**Aim of the task:** Throughout the records below, find each line holding "earlier" and copy it.

START Input material

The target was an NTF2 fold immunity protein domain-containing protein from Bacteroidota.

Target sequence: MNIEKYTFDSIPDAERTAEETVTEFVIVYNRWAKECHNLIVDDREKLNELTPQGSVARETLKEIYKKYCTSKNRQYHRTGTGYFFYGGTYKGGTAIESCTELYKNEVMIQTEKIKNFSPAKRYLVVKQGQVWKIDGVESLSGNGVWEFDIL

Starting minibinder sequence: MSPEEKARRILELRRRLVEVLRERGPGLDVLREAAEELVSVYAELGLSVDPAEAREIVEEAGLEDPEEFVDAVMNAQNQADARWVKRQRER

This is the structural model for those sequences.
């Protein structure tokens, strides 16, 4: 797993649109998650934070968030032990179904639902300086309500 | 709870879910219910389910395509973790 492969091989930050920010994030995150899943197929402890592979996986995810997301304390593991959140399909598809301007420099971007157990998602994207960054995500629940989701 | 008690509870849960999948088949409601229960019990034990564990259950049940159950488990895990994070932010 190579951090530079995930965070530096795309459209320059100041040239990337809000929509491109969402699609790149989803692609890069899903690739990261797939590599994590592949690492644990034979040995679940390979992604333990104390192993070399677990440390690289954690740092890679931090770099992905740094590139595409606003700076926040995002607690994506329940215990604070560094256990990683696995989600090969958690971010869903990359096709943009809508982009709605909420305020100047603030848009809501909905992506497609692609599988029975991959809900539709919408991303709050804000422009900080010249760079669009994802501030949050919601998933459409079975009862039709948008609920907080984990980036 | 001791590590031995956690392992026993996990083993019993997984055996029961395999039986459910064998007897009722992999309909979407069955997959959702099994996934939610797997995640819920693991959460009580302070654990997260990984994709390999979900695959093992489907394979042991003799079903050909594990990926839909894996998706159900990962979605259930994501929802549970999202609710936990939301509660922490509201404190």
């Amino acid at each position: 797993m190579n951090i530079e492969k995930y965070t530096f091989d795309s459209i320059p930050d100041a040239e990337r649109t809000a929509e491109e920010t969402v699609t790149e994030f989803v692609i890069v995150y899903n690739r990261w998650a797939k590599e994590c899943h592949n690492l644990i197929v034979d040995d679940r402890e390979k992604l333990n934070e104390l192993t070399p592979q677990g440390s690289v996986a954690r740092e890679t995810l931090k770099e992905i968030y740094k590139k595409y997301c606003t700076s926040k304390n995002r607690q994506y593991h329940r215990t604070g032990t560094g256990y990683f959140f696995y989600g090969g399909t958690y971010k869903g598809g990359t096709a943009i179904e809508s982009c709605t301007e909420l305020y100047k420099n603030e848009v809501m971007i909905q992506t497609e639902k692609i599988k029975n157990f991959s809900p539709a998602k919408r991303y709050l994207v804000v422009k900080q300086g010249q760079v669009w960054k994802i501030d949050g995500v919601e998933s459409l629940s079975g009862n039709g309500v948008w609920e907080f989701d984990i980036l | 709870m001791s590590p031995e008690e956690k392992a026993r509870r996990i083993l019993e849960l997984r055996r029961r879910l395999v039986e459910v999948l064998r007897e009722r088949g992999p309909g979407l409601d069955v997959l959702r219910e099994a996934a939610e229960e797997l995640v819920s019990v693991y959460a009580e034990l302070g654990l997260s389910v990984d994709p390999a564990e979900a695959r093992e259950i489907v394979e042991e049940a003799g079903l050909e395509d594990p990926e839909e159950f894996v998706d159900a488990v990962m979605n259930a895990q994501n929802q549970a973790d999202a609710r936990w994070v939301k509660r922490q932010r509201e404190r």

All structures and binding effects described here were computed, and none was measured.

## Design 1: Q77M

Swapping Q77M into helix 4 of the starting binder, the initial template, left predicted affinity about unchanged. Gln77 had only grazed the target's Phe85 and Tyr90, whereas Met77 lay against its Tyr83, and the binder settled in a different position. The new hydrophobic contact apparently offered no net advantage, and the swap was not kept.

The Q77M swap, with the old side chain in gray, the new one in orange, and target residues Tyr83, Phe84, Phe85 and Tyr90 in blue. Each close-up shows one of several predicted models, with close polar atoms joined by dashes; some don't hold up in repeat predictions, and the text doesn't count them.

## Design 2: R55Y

END Input material
START Input material

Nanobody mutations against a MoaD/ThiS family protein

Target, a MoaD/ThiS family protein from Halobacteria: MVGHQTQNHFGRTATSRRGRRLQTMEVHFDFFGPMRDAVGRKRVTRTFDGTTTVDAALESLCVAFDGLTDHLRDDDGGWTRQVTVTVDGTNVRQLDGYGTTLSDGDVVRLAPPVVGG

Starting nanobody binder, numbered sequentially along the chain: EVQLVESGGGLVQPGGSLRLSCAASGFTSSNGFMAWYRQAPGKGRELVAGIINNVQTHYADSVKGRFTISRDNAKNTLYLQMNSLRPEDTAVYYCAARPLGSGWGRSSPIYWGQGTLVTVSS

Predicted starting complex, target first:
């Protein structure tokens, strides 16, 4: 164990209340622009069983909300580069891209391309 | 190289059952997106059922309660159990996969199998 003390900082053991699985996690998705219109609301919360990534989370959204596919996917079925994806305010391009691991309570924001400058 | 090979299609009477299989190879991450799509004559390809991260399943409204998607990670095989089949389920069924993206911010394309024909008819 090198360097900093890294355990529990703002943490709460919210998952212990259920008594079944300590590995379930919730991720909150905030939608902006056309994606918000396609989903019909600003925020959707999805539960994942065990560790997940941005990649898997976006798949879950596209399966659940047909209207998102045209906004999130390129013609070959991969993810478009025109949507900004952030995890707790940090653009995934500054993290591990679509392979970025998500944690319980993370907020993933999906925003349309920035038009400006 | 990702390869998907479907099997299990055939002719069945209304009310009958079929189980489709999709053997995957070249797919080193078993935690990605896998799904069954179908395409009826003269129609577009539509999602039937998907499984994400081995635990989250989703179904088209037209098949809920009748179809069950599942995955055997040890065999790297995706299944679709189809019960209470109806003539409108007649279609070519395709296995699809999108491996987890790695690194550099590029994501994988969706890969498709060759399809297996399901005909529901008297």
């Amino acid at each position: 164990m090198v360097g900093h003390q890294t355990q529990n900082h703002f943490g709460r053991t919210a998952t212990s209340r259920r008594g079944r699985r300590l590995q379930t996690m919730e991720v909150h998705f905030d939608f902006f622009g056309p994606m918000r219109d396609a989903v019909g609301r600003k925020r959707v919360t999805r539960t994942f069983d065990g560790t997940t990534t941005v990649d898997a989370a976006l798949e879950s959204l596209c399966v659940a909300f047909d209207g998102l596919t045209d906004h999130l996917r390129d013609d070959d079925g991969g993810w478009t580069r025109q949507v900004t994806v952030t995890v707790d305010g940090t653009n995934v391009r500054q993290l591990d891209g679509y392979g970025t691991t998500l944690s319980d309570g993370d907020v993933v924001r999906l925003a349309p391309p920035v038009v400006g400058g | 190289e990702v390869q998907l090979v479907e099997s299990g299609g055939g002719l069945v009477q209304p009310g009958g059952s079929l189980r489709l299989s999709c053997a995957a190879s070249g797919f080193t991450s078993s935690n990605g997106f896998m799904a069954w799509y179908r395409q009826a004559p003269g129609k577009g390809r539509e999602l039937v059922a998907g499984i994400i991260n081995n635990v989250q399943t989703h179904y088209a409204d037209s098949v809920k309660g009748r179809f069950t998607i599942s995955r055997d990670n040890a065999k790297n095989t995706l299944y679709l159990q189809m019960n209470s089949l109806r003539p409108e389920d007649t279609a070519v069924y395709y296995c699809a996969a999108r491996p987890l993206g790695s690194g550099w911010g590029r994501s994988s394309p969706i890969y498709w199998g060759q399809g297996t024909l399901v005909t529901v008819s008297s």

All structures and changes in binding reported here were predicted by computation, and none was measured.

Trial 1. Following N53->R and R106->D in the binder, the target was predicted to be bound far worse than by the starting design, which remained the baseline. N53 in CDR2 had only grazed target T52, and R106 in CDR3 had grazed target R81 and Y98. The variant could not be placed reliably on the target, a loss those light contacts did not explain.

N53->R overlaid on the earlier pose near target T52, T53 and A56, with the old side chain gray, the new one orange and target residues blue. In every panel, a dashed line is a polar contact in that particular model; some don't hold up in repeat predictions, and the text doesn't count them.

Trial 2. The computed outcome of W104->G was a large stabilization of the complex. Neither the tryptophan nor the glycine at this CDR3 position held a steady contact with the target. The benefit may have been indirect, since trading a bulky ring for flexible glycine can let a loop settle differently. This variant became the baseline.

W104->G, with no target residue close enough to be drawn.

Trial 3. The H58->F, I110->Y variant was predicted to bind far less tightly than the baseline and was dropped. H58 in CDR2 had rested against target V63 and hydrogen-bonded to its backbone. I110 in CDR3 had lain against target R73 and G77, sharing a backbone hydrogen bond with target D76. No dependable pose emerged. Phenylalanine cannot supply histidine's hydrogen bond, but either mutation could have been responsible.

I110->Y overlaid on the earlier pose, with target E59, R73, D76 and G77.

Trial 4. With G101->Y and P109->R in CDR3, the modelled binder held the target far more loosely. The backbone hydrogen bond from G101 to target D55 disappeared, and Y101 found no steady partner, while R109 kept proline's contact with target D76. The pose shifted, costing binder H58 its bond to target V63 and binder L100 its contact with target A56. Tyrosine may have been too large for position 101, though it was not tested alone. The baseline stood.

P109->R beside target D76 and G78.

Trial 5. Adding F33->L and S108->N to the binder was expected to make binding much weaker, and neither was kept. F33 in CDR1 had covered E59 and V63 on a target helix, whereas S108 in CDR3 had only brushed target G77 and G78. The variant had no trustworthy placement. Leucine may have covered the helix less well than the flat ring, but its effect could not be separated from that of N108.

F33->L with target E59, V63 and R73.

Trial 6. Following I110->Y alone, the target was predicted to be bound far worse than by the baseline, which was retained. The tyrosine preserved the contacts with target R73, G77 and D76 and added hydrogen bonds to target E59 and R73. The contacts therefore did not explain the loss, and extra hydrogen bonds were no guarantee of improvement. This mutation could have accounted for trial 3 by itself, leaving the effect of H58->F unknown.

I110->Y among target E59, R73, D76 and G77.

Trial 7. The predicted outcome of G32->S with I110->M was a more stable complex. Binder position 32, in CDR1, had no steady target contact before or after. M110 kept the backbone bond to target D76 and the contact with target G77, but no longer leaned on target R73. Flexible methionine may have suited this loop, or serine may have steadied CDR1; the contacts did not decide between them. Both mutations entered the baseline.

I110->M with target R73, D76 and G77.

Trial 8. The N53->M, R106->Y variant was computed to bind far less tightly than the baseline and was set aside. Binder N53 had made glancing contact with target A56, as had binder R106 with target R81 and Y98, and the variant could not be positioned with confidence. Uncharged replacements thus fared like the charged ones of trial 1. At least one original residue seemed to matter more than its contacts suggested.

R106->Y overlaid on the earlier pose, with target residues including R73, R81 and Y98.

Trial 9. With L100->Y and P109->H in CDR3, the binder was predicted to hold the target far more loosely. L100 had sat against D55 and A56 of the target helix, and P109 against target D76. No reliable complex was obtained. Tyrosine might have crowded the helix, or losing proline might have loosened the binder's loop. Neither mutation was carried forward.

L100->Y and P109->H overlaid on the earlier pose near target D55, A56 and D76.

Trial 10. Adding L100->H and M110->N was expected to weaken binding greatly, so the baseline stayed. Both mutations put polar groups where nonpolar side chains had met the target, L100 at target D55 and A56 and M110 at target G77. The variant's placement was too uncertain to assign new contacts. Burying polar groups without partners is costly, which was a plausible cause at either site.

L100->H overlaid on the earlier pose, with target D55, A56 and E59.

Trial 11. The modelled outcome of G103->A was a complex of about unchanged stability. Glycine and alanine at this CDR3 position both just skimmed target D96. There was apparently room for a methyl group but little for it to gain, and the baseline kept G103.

END Input material

**Response:**
N53->R overlaid on the earlier pose near target T52, T53 and A56, with the old side chain gray, the new one orange and target residues blue. In every panel, a dashed line is a polar contact in that particular model; some don't hold up in repeat predictions, and the text doesn't count them.
I110->Y overlaid on the earlier pose, with target E59, R73, D76 and G77.
R106->Y overlaid on the earlier pose, with target residues including R73, R81 and Y98.
L100->Y and P109->H overlaid on the earlier pose near target D55, A56 and D76.
L100->H overlaid on the earlier pose, with target D55, A56 and E59.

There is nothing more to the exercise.